» **Collected data entries**:

_ _ _ _

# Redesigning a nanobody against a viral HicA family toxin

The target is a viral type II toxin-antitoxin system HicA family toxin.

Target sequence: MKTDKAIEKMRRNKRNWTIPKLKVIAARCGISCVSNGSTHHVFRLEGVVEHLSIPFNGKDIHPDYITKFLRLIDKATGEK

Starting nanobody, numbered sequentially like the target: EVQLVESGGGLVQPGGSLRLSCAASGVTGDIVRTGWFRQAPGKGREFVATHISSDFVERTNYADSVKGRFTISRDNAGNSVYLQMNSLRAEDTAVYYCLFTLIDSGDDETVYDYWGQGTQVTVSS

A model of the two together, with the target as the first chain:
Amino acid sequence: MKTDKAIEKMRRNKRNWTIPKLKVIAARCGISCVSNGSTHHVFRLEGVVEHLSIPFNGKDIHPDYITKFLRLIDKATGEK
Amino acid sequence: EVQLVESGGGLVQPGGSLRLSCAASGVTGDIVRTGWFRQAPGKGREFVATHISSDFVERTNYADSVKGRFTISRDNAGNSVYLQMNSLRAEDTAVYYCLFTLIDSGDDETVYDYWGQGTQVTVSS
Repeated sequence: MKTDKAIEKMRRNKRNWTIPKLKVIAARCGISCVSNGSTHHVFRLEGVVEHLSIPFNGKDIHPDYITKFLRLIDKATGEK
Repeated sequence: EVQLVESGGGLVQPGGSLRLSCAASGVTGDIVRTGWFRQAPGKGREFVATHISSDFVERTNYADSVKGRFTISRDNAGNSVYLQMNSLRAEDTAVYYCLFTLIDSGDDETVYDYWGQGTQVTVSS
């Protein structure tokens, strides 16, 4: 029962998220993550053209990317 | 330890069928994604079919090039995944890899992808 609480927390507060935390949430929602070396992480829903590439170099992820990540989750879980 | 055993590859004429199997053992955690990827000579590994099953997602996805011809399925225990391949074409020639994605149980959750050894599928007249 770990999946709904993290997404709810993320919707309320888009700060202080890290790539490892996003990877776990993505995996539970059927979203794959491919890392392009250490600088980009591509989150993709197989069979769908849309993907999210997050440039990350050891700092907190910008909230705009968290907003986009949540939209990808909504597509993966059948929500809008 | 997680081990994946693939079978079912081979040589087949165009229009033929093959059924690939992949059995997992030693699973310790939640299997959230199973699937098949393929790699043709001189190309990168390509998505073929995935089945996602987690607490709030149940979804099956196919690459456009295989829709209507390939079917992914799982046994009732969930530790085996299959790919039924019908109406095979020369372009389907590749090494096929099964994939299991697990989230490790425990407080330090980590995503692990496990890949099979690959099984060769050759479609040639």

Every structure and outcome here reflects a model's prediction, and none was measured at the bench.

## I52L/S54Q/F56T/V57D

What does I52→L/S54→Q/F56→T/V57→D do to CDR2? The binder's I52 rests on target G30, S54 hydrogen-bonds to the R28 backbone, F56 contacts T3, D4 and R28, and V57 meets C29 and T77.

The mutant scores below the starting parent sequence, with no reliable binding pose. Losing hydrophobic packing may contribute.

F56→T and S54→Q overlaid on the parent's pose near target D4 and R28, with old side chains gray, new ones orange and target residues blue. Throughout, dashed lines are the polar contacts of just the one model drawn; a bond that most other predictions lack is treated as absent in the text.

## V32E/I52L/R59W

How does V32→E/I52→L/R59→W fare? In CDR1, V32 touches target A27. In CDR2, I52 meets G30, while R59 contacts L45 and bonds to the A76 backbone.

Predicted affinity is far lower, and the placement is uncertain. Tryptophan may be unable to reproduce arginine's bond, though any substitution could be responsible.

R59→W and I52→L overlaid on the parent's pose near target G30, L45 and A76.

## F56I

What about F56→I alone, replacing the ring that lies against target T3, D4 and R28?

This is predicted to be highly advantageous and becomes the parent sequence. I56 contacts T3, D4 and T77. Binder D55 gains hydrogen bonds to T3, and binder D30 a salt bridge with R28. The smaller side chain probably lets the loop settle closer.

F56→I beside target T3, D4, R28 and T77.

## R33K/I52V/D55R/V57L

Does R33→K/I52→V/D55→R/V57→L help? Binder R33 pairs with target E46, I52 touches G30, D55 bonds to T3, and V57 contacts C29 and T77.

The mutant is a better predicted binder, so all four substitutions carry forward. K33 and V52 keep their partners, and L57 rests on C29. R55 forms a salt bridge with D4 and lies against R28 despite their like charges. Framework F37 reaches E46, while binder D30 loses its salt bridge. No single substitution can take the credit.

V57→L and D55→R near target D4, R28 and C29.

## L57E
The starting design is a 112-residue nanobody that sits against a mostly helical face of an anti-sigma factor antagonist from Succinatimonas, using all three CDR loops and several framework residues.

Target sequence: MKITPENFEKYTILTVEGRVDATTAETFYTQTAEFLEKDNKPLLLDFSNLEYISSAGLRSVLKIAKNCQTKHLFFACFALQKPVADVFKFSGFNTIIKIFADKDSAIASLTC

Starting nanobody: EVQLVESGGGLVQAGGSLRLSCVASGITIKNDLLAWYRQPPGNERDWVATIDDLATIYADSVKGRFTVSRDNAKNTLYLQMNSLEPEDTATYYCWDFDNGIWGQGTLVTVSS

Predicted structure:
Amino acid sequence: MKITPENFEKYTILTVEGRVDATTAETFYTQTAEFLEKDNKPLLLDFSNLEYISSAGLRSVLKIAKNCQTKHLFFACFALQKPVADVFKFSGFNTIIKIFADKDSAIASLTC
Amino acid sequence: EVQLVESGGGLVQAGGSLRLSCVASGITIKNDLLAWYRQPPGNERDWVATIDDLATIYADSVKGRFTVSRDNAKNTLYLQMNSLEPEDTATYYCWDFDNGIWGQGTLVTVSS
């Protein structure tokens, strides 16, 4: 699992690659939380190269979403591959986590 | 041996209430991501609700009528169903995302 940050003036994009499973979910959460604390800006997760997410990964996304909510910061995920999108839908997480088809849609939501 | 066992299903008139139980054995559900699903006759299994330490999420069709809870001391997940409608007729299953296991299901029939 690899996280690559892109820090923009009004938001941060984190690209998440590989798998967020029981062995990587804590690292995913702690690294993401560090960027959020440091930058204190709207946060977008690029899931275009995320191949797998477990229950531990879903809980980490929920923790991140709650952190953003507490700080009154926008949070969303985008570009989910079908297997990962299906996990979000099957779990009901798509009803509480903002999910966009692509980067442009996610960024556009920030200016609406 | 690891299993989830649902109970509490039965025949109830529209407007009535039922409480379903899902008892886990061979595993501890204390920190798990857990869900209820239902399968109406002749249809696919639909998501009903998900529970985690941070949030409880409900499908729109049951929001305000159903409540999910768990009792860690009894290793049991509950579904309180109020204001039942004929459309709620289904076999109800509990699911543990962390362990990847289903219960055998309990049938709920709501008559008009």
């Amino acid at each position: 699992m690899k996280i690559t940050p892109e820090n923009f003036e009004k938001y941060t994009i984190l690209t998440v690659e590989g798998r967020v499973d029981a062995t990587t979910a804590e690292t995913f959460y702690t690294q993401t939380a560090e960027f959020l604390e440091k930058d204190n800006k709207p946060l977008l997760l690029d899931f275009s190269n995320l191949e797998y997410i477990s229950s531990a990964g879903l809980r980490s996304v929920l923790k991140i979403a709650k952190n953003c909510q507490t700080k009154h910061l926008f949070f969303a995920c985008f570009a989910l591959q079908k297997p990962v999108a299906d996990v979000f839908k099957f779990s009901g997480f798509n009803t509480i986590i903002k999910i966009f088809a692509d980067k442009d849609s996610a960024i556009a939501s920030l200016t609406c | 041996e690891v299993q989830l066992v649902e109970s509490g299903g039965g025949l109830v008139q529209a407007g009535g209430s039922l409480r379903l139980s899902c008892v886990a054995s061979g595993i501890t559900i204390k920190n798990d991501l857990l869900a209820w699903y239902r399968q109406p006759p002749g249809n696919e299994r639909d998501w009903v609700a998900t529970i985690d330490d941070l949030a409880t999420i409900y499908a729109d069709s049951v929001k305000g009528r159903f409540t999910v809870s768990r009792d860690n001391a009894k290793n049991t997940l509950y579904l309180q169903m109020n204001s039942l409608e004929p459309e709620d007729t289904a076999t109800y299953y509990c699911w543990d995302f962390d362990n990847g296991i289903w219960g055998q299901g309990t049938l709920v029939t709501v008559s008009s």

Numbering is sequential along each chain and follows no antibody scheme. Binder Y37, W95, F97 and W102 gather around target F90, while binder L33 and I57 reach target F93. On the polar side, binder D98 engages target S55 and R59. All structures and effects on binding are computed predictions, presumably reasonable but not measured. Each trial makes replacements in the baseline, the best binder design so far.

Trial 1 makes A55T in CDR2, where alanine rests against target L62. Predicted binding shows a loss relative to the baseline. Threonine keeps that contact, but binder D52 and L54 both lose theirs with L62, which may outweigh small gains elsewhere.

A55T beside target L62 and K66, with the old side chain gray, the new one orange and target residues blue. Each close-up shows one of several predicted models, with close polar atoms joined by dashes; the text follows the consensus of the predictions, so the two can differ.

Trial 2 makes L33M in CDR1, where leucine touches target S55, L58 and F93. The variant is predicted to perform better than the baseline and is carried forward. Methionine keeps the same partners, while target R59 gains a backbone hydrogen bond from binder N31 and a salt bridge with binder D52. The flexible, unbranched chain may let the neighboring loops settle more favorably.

_ _ _ _

» **What the exercise asks**:
Only a number should be given: the count of lines above that contain the word "residues".

» **Result for this exercise**:
3